[Dataset items]
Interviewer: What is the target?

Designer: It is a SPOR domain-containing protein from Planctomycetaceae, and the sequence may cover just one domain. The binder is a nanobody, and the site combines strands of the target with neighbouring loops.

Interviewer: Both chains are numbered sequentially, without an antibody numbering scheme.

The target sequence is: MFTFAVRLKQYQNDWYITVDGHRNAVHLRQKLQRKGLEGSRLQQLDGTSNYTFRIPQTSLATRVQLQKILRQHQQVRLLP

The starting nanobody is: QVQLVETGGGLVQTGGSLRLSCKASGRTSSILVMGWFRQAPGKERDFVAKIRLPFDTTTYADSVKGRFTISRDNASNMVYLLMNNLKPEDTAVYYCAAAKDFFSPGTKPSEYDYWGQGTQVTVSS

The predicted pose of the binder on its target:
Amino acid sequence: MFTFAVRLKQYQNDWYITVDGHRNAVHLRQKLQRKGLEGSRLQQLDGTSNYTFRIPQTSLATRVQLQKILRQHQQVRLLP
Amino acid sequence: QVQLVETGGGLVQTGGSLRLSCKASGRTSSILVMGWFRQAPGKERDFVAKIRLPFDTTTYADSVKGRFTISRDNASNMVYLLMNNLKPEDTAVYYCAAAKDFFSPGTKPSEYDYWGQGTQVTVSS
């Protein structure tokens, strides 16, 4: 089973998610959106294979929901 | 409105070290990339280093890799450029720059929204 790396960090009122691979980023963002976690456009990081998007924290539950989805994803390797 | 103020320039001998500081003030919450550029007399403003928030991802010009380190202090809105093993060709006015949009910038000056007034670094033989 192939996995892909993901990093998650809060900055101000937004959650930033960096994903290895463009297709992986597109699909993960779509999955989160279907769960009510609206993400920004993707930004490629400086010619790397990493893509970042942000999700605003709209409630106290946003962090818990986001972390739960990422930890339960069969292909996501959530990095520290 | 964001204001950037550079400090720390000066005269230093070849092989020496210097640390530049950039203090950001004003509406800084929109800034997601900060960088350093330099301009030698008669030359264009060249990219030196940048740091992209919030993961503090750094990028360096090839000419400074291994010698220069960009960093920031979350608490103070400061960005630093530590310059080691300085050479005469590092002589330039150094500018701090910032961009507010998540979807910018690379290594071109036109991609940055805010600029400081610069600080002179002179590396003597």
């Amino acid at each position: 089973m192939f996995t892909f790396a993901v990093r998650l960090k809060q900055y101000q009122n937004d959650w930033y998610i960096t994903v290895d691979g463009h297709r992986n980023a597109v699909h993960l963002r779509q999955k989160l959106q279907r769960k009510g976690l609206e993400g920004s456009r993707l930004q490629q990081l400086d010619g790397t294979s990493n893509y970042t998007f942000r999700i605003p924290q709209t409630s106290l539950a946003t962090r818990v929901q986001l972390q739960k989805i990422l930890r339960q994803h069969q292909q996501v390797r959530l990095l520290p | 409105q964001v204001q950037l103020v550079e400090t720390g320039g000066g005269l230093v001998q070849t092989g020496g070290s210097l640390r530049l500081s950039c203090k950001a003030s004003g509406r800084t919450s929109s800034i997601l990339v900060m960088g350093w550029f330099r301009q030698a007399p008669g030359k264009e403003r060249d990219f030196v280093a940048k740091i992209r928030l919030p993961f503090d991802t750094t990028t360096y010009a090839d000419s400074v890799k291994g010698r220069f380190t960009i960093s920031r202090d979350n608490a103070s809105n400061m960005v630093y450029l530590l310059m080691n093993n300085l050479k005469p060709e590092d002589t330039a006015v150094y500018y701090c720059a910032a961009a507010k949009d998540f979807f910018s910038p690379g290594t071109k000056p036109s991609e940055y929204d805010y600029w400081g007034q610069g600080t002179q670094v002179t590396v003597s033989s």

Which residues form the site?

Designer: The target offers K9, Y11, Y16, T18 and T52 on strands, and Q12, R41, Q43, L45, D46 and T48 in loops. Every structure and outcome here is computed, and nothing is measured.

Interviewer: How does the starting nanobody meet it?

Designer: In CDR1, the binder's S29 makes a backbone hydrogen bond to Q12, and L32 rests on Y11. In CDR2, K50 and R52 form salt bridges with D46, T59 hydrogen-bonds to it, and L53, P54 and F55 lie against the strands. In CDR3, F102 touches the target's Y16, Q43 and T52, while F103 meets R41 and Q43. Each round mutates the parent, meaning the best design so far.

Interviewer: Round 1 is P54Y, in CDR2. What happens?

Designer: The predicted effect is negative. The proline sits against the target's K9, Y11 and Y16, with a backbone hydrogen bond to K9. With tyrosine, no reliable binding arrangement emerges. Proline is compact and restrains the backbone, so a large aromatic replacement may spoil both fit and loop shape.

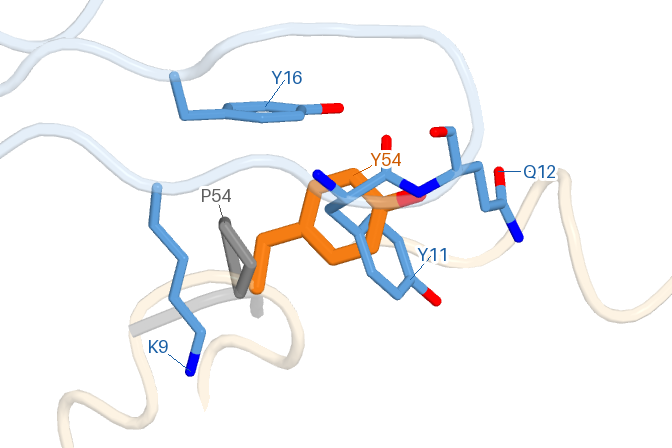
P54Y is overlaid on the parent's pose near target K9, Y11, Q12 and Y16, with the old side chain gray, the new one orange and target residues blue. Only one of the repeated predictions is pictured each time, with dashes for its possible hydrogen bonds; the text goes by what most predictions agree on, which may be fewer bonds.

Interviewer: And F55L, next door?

§ Directions for this task
Please output an exact copy of the lines above, from the opening line of the data down to the line that contains "Designer: It is".

§ Output for this task
Interviewer: What is the target?

Designer: It is a SPOR domain-containing protein from Planctomycetaceae, and the sequence may cover just one domain. The binder is a nanobody, and the site combines strands of the target with neighbouring loops.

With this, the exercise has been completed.